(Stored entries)
==================================================

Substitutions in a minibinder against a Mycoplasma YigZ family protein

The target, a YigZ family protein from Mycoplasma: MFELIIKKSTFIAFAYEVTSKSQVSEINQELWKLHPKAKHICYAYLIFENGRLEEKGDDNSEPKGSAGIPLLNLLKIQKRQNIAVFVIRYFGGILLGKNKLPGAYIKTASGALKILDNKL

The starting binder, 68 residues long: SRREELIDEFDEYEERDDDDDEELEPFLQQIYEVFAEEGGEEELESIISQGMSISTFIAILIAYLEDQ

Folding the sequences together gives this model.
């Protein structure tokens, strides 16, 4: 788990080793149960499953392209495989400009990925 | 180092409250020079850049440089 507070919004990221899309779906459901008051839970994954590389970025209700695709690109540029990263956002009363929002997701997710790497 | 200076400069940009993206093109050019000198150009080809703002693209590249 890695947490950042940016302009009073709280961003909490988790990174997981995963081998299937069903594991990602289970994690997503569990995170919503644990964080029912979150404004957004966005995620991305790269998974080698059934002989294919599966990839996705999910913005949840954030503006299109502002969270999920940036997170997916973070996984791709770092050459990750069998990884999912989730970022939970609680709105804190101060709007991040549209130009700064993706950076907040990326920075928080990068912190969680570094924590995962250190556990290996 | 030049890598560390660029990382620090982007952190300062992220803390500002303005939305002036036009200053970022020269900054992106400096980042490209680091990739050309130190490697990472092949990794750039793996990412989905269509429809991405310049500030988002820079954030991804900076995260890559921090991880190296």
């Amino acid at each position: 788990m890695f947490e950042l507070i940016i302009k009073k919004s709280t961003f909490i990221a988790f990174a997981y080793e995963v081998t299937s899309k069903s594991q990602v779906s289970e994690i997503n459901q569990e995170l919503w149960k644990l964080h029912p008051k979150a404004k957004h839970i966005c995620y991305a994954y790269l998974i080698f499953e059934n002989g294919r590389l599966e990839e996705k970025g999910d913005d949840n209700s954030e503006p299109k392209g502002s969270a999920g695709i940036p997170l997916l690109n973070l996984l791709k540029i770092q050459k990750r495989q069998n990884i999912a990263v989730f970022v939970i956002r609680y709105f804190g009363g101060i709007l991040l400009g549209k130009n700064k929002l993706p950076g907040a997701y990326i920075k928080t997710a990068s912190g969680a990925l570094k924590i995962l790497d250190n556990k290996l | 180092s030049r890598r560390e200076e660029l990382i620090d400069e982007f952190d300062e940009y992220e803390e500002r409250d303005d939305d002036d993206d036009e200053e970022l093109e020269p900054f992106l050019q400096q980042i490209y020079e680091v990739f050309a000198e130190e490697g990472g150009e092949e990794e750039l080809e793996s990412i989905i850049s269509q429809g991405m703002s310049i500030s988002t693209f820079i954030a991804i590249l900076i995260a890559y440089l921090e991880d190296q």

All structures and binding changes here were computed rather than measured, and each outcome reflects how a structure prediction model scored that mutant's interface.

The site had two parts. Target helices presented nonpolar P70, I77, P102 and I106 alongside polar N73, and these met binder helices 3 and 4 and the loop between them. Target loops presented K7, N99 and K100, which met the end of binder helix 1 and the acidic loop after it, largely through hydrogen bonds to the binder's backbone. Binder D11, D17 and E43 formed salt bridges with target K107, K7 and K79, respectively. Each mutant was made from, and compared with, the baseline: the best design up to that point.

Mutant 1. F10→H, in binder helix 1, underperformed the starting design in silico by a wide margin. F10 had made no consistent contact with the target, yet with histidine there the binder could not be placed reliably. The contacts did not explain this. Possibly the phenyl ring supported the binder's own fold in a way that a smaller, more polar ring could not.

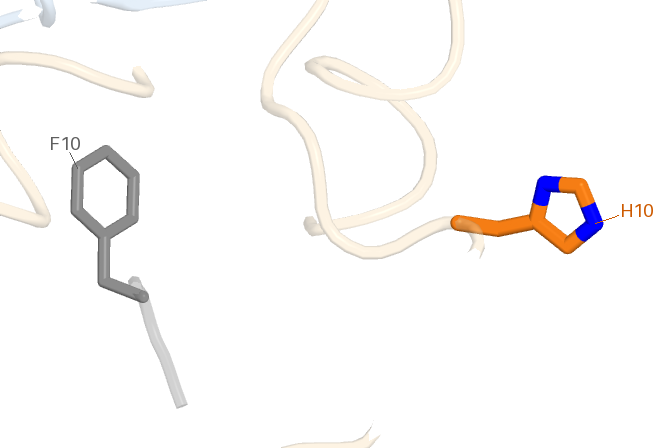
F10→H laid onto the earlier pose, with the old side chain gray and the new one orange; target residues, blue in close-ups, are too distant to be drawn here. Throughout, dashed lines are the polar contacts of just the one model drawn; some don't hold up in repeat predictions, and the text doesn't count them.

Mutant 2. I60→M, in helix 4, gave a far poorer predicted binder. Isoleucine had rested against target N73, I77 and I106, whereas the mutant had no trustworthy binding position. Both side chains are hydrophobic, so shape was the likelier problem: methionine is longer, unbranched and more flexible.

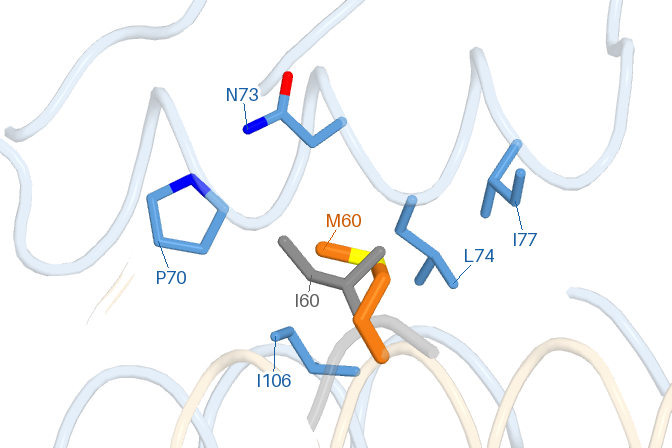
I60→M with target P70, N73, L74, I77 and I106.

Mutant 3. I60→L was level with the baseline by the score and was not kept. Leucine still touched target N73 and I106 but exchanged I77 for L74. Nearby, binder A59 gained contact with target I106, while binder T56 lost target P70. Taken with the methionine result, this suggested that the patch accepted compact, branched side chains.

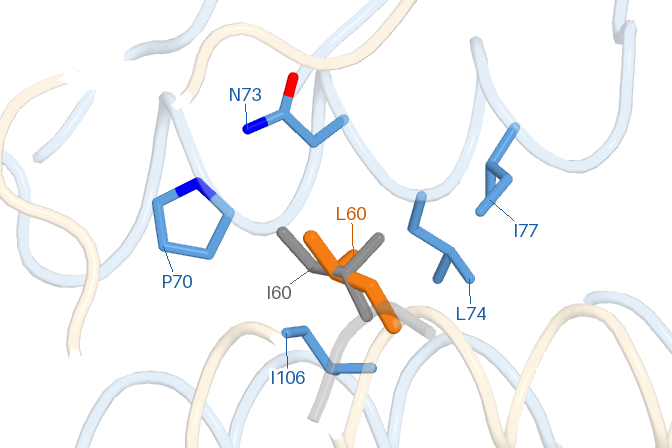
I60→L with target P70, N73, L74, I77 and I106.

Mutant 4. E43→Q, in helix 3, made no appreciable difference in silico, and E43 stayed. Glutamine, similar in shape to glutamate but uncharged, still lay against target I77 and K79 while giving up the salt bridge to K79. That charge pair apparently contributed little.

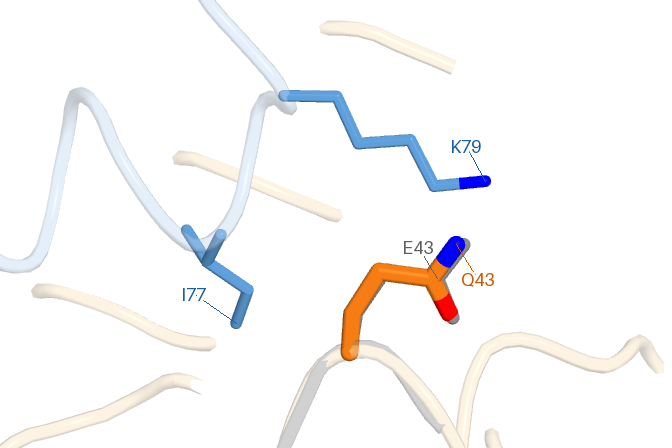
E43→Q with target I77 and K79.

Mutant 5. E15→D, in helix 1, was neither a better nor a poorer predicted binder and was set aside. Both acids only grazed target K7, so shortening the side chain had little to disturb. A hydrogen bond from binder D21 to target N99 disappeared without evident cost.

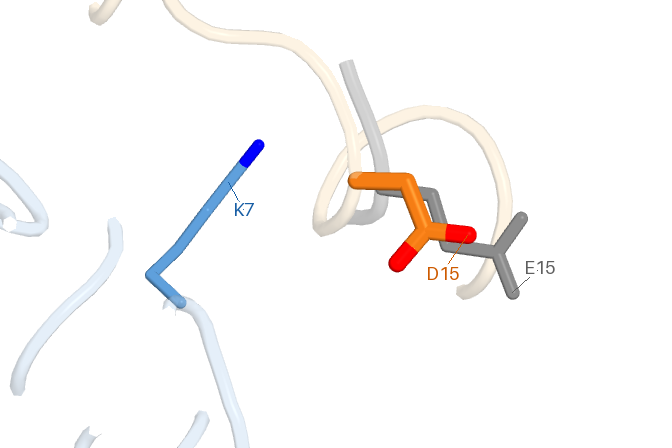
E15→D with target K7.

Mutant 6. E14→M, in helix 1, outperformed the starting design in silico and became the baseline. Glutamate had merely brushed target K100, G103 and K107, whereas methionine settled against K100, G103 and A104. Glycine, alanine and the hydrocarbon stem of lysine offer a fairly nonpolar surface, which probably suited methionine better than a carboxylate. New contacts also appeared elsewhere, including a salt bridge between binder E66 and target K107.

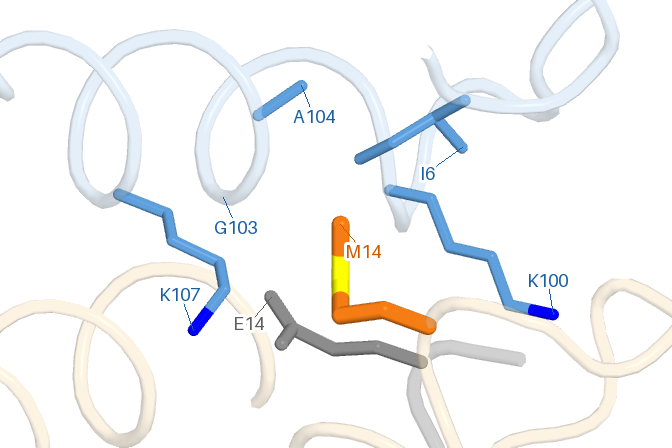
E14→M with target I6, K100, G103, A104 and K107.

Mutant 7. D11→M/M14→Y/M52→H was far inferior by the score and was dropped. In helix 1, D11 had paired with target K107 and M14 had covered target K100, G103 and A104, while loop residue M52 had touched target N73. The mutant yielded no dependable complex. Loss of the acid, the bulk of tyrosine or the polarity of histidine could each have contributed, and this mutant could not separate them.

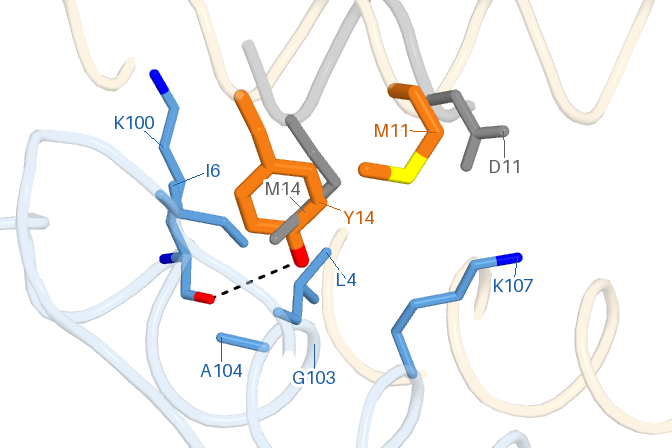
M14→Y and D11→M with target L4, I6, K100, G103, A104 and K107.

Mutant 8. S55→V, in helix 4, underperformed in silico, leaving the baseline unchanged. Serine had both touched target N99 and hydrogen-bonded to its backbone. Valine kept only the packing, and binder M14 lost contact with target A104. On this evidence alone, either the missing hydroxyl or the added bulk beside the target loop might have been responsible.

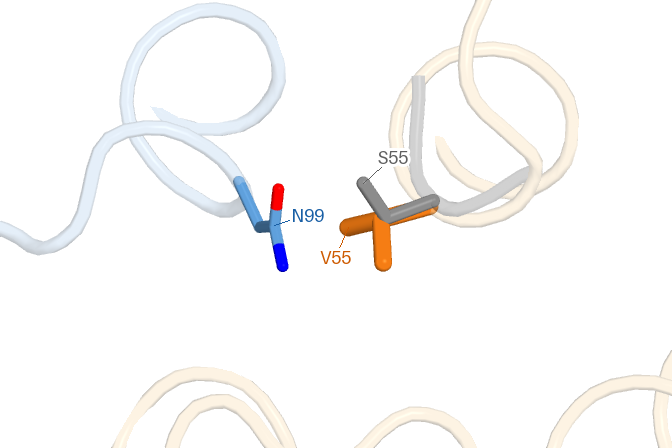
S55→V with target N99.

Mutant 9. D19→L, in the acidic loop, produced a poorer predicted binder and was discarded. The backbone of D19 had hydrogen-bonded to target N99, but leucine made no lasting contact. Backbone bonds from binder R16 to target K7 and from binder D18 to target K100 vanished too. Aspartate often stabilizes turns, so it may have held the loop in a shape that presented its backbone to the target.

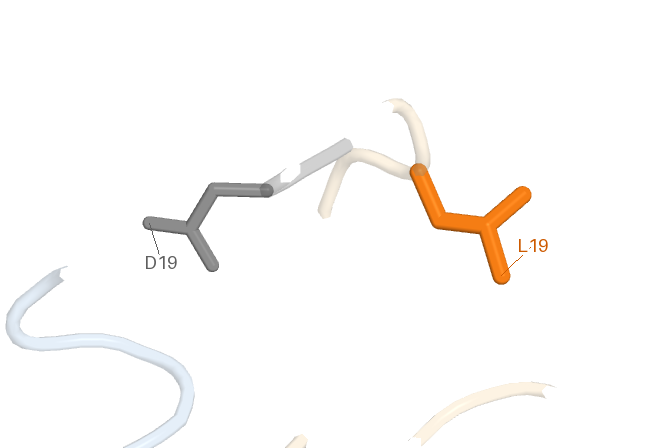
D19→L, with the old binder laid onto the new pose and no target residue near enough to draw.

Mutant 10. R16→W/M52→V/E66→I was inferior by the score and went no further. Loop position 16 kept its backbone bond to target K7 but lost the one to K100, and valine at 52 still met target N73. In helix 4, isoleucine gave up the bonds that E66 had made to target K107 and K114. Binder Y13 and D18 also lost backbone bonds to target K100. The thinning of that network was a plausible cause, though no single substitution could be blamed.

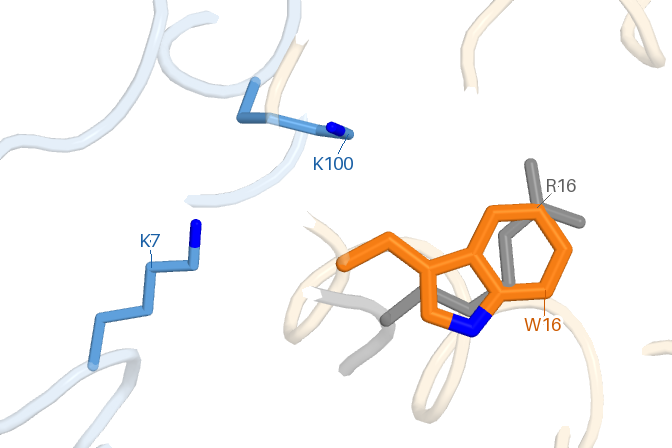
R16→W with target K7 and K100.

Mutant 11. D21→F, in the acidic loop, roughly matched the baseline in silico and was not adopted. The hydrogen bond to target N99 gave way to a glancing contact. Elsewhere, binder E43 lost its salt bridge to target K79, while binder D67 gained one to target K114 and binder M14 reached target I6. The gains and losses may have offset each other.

==================================================

▶ **What you need to do**
Please transcribe exactly the line containing "Mutant 9. D19→L, in" and every later line through the end of the records above, omitting pictures.

▶ **Answer to the problem**
Mutant 9. D19→L, in the acidic loop, produced a poorer predicted binder and was discarded. The backbone of D19 had hydrogen-bonded to target N99, but leucine made no lasting contact. Backbone bonds from binder R16 to target K7 and from binder D18 to target K100 vanished too. Aspartate often stabilizes turns, so it may have held the loop in a shape that presented its backbone to the target.

D19→L, with the old binder laid onto the new pose and no target residue near enough to draw.

Mutant 10. R16→W/M52→V/E66→I was inferior by the score and went no further. Loop position 16 kept its backbone bond to target K7 but lost the one to K100, and valine at 52 still met target N73. In helix 4, isoleucine gave up the bonds that E66 had made to target K107 and K114. Binder Y13 and D18 also lost backbone bonds to target K100. The thinning of that network was a plausible cause, though no single substitution could be blamed.

R16→W with target K7 and K100.

Mutant 11. D21→F, in the acidic loop, roughly matched the baseline in silico and was not adopted. The hydrogen bond to target N99 gave way to a glancing contact. Elsewhere, binder E43 lost its salt bridge to target K79, while binder D67 gained one to target K114 and binder M14 reached target I6. The gains and losses may have offset each other.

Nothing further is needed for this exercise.